How to calculate/show the point to which a long double calculator is accurate?

main.c

int main(int argc, char *argv[])
{
    char str[100];
    char key[] = "exit";

    if (argc > 1)
    {
        switch (argv[1][1])
        {
            case 'V': case 'v':
                setValid(1);
                break;
            case 'E': case 'e':
                setError(1);
                break;
            default:
                setValid(1);
                break;
        }
    }
    else
        setValid(1);

    while (gets(str) != NULL && strcmp(key, str) != 0)
    {
        if (calcFilter(str));
        else
            printf("expression error!\n");
    }

    return 0;
}

evalexpression.c

static long double f1, f2;
static char op;

int isValidExpression(const char *str)
{
    int res;
    char ops[10];

    res = sscanf(str, "%Lf %s %Lf", &f1, ops, &f2);

    if (res == 3 && (ops[0] == '+' || ops[0] == '*' || ops[0] == '-' ||
        ops[0] == '/' || ops[0] == '^'))
    {
        op = ops[0];
        return 1;
    }
    else
        return 0;

long double getExprValue(void)
{
    switch (op)
    {
        case '+':
            return (f1+f2);
        case '*':
            return (f1*f2);
        case '-':
            return (f1-f2);
        case '/':
            return (f1/f2);
        case '^':
            return (pow(f1, f2));
        default:
            perror("something went wrong");
            return 0;
    }
}

calcfilter.c

static int errorsw = 0, validsw = 0;

int calcFilter(const char *str)
{
    if (validsw == 1 && isValidExpression(str))
    {
        printf("%s = %Lf\n", str, getExprValue());
        return 1;
    }
    else if (errorsw == 1 && !isValidExpression(str))
    {
        printf("%s\n", str);
        return 1;
    }
    else if (errorsw)
        return 1;
    else
        return 0;
}

void setError(int mode)
{
    errorsw = mode;
}

void setValid(int mode)
{
    validsw = mode;
}  

Answer 1

Using pow(f1, f2) is counter-productive as that converts the parameters to double before calling pow() and explains OP's woes. double typically has trouble beginning with 16 decimal digts as in OP's case.
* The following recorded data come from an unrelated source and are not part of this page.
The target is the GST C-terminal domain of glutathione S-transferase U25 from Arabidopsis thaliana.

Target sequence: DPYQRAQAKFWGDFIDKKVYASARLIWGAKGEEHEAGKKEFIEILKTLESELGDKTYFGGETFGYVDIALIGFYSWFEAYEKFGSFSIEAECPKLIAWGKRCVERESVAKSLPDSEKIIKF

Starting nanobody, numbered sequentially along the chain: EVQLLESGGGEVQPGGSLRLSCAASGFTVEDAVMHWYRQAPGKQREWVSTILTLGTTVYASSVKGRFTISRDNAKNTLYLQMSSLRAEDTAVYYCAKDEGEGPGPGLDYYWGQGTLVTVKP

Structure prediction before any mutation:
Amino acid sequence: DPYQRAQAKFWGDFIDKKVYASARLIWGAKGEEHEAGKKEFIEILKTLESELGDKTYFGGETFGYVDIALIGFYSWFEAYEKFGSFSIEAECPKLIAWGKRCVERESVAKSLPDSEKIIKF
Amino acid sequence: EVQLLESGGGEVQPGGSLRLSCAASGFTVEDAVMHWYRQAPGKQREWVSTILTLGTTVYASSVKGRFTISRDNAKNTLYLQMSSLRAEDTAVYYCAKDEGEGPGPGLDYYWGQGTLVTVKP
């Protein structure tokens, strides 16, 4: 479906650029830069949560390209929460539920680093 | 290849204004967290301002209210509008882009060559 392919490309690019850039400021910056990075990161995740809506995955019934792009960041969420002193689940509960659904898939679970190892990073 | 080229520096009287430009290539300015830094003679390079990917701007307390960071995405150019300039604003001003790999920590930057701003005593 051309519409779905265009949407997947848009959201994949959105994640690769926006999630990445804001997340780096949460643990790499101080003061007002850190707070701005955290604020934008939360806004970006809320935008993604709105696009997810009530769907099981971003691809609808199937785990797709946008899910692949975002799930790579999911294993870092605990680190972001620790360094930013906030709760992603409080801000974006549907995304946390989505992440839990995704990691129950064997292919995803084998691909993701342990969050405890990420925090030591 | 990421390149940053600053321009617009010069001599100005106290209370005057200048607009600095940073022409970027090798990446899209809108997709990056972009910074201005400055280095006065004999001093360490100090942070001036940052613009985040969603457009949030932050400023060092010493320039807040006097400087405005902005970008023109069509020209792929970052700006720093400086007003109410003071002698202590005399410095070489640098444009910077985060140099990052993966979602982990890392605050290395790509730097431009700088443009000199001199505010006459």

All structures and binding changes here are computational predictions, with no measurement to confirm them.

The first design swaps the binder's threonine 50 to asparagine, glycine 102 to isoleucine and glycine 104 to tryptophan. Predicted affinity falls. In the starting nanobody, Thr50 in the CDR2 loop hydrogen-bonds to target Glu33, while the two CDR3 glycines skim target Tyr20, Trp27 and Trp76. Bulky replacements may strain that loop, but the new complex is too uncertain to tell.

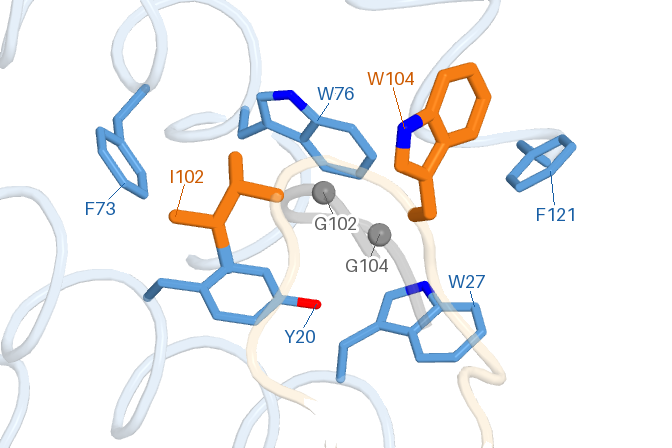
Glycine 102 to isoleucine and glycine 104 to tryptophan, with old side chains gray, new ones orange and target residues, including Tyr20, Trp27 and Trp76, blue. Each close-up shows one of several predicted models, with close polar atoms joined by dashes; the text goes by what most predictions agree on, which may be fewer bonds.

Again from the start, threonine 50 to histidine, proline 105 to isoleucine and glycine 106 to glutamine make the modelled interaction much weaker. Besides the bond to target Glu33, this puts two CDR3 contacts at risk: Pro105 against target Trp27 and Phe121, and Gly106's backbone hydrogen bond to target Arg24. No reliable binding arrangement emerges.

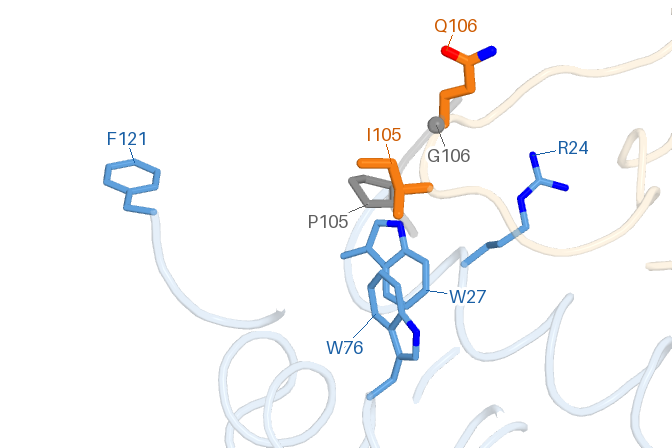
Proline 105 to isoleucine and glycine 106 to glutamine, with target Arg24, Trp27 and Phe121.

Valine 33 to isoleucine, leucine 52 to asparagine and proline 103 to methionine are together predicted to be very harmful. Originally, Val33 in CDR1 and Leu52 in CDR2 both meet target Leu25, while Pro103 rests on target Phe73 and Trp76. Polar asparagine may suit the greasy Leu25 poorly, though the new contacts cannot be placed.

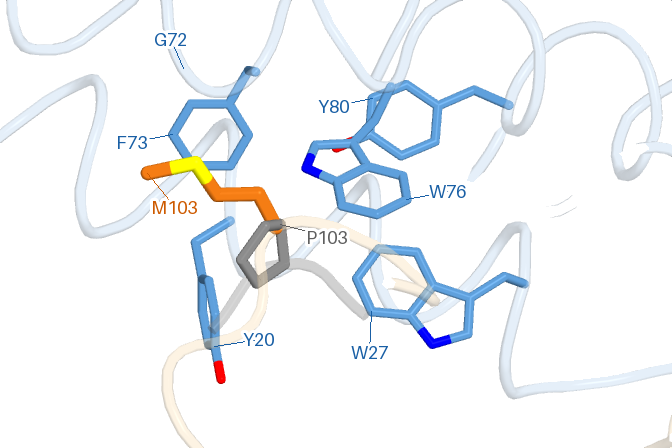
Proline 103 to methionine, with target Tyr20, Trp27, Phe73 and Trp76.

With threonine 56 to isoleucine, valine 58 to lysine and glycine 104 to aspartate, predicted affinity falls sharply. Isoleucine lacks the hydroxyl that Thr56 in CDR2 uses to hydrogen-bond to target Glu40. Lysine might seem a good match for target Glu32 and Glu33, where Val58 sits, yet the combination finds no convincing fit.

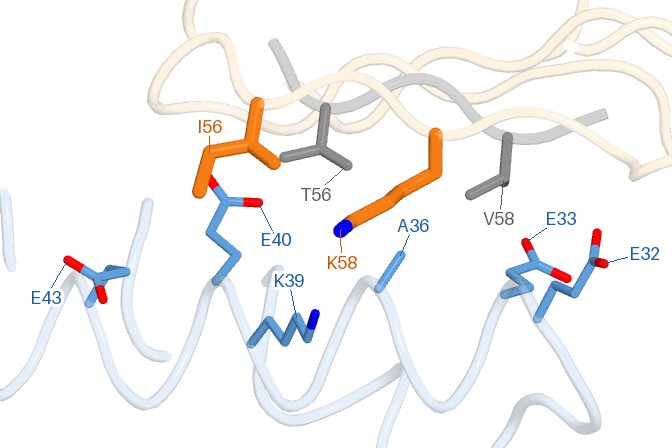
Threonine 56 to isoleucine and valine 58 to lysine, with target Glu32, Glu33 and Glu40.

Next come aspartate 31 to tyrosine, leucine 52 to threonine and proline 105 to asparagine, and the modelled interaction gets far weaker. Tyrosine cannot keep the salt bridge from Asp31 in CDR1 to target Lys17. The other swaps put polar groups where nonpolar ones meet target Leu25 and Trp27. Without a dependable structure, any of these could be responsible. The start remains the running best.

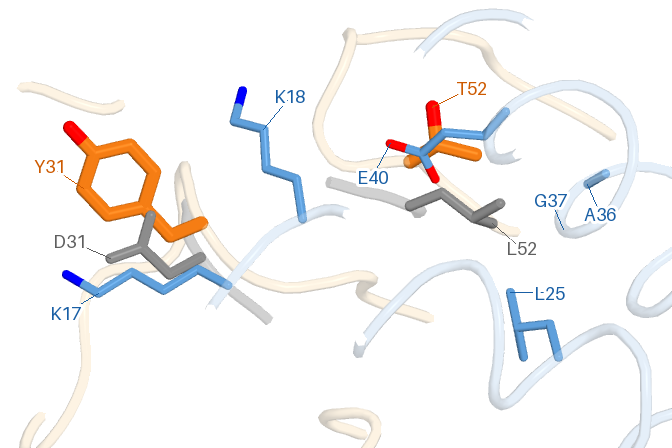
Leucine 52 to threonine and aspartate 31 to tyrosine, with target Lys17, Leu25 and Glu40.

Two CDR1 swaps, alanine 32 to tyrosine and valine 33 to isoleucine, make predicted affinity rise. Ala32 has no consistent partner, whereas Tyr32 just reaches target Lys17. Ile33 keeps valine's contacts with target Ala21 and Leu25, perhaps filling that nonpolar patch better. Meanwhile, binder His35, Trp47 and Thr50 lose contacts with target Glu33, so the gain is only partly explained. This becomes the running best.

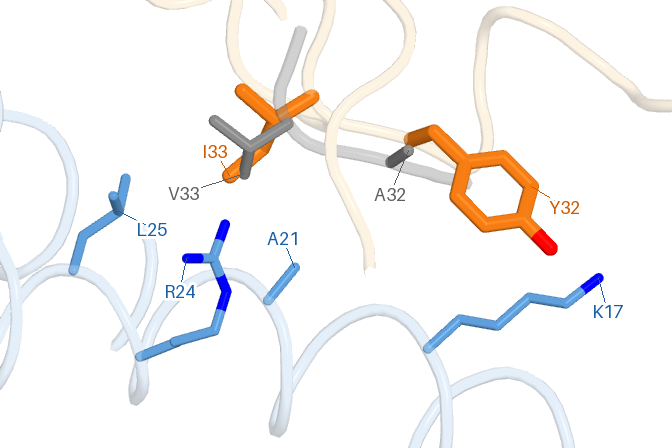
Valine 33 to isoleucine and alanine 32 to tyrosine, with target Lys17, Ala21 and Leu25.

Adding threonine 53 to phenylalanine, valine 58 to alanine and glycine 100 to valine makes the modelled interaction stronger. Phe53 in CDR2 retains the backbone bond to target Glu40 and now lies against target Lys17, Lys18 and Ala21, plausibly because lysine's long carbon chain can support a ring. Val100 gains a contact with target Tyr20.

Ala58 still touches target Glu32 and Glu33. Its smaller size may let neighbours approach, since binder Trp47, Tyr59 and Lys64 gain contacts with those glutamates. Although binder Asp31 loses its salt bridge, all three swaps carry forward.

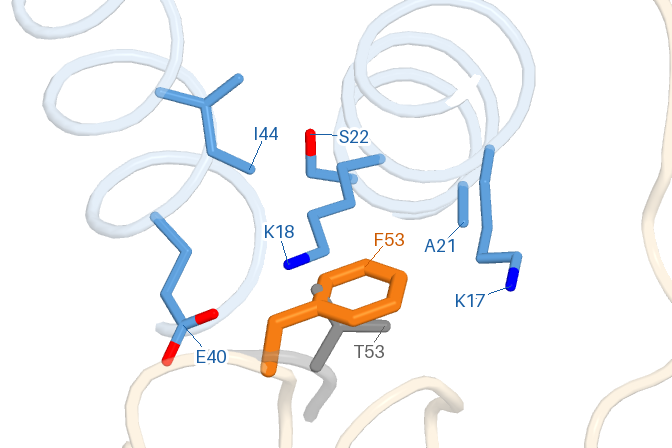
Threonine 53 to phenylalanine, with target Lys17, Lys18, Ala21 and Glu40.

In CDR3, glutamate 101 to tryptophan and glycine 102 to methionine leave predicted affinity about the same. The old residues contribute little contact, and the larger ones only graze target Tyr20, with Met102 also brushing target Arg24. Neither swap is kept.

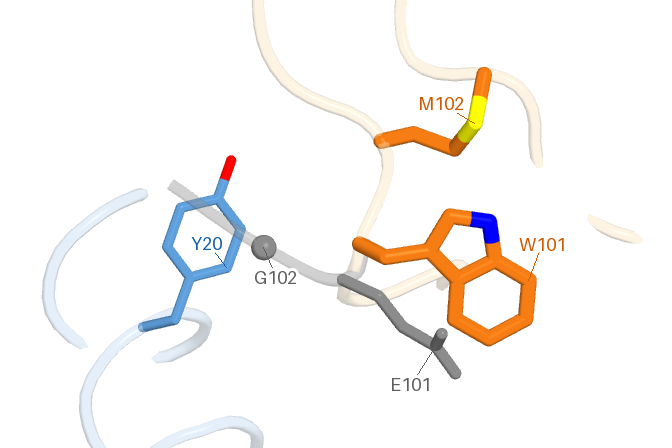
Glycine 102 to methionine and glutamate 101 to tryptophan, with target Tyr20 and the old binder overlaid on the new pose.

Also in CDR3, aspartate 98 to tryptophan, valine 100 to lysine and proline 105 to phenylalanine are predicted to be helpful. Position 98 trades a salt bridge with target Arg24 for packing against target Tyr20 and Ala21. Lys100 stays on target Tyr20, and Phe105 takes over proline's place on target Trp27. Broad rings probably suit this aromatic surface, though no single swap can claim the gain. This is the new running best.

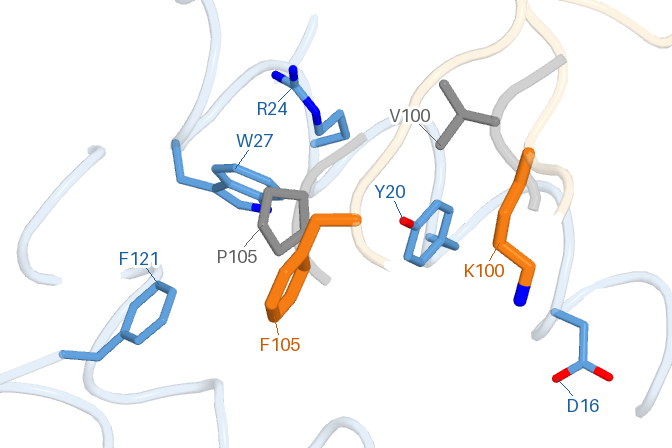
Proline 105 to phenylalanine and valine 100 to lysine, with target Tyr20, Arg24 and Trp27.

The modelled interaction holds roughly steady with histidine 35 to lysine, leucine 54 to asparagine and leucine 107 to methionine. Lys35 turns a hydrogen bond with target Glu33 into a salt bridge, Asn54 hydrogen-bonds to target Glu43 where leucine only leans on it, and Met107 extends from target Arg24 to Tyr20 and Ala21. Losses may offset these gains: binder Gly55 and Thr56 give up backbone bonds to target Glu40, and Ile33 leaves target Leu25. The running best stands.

Recommend powl()

// return (pow(f1, f2));
return (powl(f1, f2));

---

Other notes:

long double can precisely encode numbers with LDBL_DIG decimal digits. That is at least 10 and likely 18+ on your machine.

long double, when printed needs LDBL_DECIMAL_DIG significant digits of output to distinguish that number from all other long double. To see all the significance, avoid using %Lf when trying to determine precision related issues.

printf("%.*Le", LDBL_DECIMAL_DIG - 1, x);   // "%Le"

See also Printf width specifier to maintain precision of floating-point value

---

[edit] When does floating point lose precision?

* / is easy. As long the result is not so small (sub-normal) or overflows, the answer should be expected to be with 0.5 ULP (unit in the last place).

+ - When the result is further away from zero, again lose up to 0.5 ULP. But when there is cancellation like 1.0 - 0.9999999..., nearly all precision can be lost.

z=pow(x,y) can be very imprecise when z is a large number and the function poorly written such as when the math identity is simplistically used: z = exp(log(x)*y). Otherwise a good pow() result will be within 1.0 ULP.

---

@M.M comments that an alternative to using powl() is to #include <tgmath.h> for automatic correct selection of many <math.h> functions.